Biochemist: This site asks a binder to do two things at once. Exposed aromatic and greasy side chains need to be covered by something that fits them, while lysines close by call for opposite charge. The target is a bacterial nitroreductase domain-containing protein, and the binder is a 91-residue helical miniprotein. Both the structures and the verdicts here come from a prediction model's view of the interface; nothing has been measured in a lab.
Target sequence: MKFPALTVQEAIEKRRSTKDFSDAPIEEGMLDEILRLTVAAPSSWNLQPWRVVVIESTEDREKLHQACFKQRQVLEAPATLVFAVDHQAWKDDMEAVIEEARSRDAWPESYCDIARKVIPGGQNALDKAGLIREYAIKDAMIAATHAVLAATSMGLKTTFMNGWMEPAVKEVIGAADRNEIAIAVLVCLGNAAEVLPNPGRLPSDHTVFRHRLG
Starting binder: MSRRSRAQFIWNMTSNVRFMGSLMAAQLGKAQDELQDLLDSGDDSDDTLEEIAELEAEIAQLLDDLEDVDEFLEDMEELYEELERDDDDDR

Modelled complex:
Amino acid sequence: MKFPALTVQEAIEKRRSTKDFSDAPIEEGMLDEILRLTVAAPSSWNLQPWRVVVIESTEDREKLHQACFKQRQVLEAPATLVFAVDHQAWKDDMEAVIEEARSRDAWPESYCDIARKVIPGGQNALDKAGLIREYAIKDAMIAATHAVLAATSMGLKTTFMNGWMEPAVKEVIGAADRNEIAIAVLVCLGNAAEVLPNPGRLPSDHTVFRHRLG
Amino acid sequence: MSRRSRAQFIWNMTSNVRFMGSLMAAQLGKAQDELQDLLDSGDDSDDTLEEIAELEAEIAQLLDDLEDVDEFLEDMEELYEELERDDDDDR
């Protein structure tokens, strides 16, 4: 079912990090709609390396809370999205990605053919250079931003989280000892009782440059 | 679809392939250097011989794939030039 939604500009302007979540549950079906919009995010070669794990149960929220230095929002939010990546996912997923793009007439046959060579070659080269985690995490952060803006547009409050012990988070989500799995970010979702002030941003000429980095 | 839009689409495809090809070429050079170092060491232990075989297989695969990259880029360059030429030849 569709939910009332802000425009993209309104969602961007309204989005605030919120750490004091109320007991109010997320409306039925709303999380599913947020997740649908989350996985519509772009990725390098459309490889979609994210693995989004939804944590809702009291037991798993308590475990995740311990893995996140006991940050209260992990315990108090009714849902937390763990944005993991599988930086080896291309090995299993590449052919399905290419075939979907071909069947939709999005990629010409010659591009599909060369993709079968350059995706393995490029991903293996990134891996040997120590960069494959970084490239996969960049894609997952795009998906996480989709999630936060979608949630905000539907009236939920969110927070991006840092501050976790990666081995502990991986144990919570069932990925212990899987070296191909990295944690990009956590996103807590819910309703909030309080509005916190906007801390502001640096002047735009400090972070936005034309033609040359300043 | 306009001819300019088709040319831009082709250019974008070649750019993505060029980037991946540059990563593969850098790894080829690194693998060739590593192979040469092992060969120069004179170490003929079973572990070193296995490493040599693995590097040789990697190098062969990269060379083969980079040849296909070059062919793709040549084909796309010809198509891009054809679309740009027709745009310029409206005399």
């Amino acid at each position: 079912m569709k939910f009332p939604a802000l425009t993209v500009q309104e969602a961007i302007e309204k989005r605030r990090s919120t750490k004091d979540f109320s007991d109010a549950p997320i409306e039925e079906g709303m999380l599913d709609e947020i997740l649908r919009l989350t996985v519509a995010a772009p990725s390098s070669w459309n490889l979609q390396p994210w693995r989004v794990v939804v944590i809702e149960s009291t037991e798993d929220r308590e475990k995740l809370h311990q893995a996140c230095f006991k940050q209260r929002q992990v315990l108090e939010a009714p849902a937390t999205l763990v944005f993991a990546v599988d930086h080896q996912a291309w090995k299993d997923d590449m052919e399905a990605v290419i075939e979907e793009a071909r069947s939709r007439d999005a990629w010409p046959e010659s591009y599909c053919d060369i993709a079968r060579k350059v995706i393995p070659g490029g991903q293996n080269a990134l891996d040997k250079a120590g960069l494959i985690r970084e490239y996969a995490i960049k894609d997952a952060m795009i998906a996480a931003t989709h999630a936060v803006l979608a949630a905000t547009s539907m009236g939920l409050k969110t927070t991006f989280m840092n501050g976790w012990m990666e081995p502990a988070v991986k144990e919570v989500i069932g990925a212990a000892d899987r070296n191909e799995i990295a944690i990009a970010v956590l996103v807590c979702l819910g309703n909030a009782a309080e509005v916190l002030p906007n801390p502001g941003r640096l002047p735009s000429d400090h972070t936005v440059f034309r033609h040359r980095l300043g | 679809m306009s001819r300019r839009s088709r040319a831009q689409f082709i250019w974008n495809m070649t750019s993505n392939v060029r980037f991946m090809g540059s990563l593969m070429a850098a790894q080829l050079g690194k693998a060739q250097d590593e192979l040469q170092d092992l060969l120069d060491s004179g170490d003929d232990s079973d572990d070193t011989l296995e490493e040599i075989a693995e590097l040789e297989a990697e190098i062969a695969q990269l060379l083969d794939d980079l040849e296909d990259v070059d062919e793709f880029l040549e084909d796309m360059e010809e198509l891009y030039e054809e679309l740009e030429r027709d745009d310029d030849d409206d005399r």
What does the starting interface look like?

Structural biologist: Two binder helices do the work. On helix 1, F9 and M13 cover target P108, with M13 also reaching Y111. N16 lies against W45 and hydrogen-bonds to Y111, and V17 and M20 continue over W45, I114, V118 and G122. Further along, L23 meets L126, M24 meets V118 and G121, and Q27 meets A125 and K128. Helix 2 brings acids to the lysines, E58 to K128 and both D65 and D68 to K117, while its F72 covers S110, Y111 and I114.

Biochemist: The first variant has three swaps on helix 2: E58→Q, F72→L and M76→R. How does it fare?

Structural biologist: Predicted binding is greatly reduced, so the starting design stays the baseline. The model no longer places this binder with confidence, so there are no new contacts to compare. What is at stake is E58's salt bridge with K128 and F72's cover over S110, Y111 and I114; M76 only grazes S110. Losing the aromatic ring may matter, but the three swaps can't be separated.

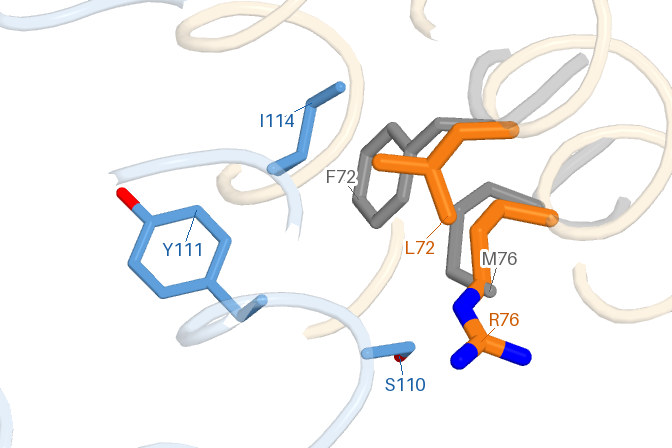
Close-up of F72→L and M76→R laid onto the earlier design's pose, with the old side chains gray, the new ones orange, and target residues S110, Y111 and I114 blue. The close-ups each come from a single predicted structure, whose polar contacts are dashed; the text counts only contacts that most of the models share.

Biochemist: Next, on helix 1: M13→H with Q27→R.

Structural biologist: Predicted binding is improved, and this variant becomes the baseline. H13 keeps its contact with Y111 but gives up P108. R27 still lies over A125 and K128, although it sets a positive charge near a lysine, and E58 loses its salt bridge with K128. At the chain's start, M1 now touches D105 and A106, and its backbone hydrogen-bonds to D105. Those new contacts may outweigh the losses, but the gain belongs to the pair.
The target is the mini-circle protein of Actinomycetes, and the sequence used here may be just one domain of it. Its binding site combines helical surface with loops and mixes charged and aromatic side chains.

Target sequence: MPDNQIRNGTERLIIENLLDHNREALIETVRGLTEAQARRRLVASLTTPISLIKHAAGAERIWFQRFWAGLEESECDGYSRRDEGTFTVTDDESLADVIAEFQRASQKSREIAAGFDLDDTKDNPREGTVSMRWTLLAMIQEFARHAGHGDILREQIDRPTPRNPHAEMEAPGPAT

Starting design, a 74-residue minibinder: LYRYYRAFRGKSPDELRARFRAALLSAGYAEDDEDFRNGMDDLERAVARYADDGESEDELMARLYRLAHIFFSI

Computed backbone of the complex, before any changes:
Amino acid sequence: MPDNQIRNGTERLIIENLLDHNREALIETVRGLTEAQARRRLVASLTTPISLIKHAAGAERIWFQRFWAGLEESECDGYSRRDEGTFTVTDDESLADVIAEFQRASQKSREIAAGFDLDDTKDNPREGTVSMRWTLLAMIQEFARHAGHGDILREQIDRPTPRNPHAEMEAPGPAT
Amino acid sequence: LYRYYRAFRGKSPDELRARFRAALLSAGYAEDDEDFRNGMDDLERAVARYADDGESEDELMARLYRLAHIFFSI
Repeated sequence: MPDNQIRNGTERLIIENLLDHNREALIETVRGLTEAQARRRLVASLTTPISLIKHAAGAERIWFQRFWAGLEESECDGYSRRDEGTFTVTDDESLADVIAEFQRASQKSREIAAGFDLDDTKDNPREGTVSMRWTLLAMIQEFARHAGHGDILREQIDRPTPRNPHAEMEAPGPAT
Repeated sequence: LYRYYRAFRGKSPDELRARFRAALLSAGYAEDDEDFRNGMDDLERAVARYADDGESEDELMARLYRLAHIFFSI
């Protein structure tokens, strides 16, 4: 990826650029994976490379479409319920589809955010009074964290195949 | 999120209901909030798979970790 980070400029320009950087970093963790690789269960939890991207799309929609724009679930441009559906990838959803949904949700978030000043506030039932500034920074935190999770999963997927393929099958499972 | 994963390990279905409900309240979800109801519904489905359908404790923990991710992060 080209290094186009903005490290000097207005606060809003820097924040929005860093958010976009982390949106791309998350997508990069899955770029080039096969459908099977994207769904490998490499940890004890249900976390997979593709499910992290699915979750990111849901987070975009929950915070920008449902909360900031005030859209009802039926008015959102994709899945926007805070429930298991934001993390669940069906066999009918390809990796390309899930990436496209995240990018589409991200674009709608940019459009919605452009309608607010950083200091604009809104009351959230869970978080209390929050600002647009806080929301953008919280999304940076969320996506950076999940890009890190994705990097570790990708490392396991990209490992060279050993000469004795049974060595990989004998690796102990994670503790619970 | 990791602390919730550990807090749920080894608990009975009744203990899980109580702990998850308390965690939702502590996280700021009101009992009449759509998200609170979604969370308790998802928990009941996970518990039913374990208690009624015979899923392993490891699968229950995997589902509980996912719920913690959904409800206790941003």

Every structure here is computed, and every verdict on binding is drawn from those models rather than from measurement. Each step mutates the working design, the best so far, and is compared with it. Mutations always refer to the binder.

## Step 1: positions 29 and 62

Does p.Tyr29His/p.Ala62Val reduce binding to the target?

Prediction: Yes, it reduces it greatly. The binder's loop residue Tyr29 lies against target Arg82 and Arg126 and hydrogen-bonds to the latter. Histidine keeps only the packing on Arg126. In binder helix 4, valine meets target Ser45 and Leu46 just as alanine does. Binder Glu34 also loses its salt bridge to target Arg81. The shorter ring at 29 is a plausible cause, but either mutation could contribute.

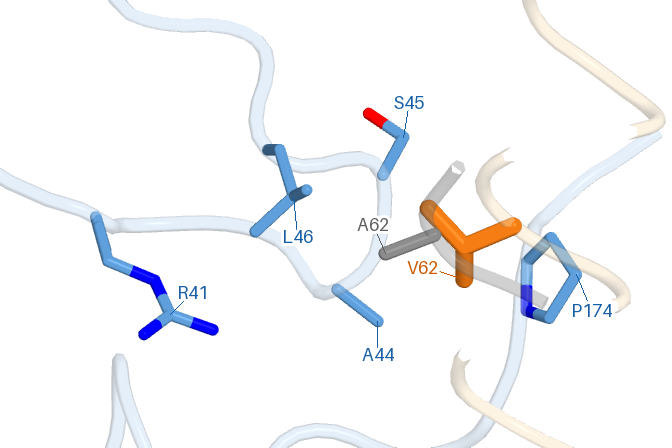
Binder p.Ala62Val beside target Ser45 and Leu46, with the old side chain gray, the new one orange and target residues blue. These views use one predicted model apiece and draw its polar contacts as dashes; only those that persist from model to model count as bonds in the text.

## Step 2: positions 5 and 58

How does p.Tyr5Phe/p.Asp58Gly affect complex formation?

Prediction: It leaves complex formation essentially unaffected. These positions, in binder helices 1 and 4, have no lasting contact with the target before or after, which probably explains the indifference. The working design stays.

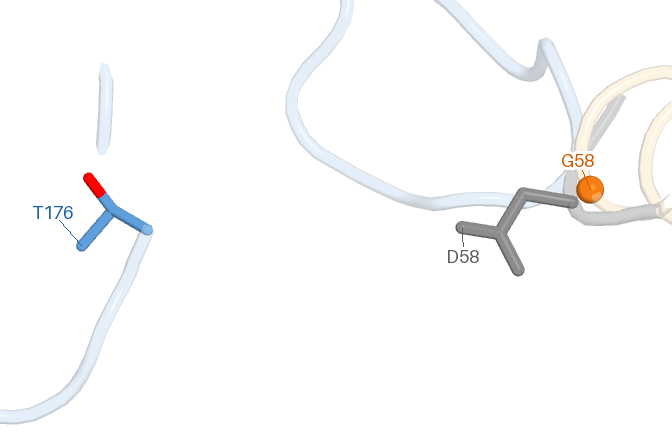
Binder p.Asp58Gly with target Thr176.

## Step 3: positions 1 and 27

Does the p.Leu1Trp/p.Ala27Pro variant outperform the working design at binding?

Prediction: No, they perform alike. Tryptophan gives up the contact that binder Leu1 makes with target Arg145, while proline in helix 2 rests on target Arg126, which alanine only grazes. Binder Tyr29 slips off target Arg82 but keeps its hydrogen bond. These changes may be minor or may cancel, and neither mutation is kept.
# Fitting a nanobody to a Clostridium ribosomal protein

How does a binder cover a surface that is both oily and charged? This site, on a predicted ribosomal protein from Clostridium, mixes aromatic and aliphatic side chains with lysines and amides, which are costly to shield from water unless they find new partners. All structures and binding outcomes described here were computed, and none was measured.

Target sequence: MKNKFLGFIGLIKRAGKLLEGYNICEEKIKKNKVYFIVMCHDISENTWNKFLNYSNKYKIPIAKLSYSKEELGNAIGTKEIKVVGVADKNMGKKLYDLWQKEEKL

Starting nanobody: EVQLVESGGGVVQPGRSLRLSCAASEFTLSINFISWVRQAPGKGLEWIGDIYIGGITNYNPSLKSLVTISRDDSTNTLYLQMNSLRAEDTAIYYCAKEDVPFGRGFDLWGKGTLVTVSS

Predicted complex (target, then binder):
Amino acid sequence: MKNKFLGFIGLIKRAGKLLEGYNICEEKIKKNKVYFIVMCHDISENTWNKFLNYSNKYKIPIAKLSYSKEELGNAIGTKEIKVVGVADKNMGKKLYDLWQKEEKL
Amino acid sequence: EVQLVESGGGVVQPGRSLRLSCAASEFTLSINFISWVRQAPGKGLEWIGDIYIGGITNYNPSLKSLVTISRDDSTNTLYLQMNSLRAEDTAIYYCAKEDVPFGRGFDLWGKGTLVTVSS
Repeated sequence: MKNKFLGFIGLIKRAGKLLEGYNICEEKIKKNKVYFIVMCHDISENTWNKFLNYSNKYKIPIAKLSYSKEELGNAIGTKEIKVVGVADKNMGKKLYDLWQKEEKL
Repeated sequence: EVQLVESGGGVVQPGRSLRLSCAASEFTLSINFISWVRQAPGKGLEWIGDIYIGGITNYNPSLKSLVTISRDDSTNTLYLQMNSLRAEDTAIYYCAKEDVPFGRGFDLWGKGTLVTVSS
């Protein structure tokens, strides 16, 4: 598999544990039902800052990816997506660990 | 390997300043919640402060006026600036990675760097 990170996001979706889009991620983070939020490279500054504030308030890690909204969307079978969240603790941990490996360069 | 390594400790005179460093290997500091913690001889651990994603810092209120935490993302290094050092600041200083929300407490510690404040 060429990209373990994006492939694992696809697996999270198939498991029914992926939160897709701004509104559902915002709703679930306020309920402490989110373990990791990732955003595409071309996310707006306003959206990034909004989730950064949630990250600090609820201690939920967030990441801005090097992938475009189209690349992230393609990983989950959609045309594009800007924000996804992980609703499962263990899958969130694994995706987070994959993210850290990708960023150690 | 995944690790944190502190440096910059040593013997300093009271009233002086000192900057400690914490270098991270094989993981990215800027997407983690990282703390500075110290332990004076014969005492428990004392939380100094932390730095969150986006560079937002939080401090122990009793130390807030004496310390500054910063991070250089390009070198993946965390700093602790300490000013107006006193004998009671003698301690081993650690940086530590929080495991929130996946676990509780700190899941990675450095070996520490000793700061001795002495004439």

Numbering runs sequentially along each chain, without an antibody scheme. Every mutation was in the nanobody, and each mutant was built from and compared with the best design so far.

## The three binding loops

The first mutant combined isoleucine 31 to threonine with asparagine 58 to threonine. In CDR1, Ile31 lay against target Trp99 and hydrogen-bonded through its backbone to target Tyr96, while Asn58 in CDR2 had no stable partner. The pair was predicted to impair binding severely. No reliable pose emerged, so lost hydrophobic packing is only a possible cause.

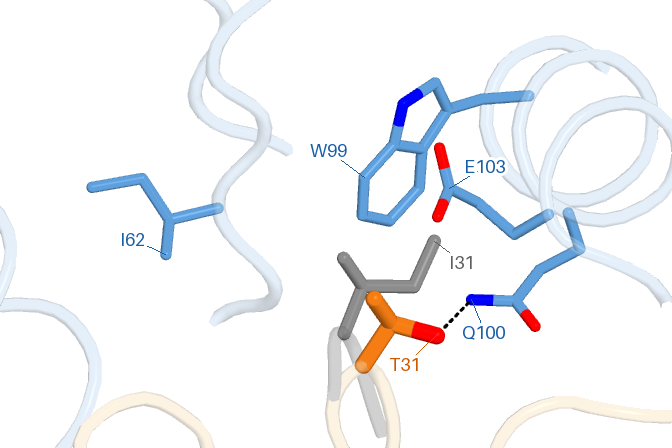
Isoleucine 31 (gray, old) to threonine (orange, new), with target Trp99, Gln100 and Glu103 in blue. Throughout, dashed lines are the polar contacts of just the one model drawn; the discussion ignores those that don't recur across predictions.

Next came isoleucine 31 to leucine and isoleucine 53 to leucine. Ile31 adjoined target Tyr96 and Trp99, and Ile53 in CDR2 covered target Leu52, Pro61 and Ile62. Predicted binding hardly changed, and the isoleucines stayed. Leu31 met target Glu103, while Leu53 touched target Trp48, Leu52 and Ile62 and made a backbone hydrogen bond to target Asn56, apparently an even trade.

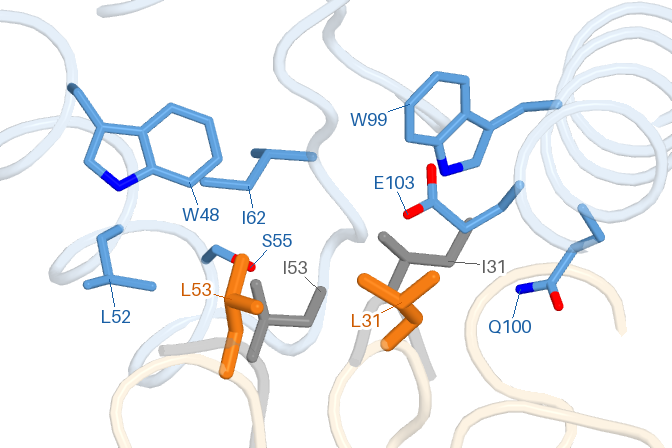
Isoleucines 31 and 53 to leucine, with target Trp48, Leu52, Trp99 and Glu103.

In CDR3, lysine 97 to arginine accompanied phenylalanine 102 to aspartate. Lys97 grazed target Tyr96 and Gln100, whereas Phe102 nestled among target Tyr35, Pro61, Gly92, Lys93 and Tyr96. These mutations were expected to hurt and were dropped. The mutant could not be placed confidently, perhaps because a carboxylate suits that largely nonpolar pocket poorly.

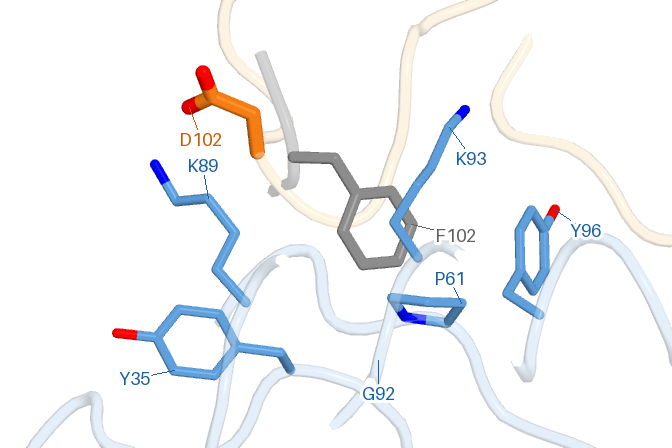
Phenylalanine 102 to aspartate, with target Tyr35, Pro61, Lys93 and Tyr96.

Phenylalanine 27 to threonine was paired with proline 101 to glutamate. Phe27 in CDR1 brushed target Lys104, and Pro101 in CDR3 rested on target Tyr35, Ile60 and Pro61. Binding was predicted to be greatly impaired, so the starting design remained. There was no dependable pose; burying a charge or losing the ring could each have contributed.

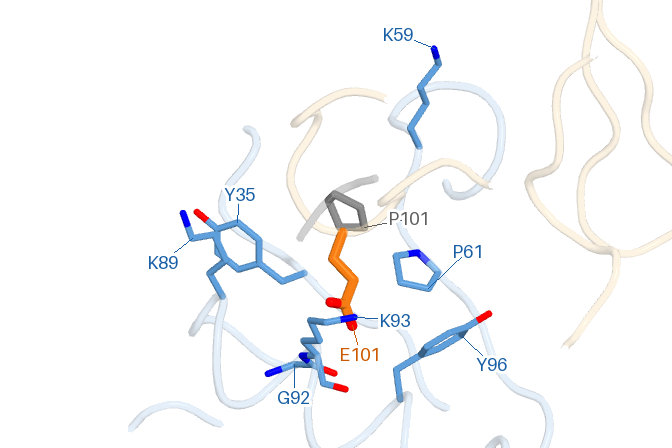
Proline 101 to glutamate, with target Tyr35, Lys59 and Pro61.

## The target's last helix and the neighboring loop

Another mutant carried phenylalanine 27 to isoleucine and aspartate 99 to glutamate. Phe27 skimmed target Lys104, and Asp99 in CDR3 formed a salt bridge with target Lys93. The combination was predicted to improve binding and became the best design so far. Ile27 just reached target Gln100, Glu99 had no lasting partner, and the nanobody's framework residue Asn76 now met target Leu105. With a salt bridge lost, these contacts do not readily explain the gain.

* * * *

What you should do
Search the material above for "changes". Pull out each line where it shows up.

Finished exercise
Computed backbone of the complex, before any changes:
Prediction: No, they perform alike. Tryptophan gives up the contact that binder Leu1 makes with target Arg145, while proline in helix 2 rests on target Arg126, which alanine only grazes. Binder Tyr29 slips off target Arg82 but keeps its hydrogen bond. These changes may be minor or may cancel, and neither mutation is kept.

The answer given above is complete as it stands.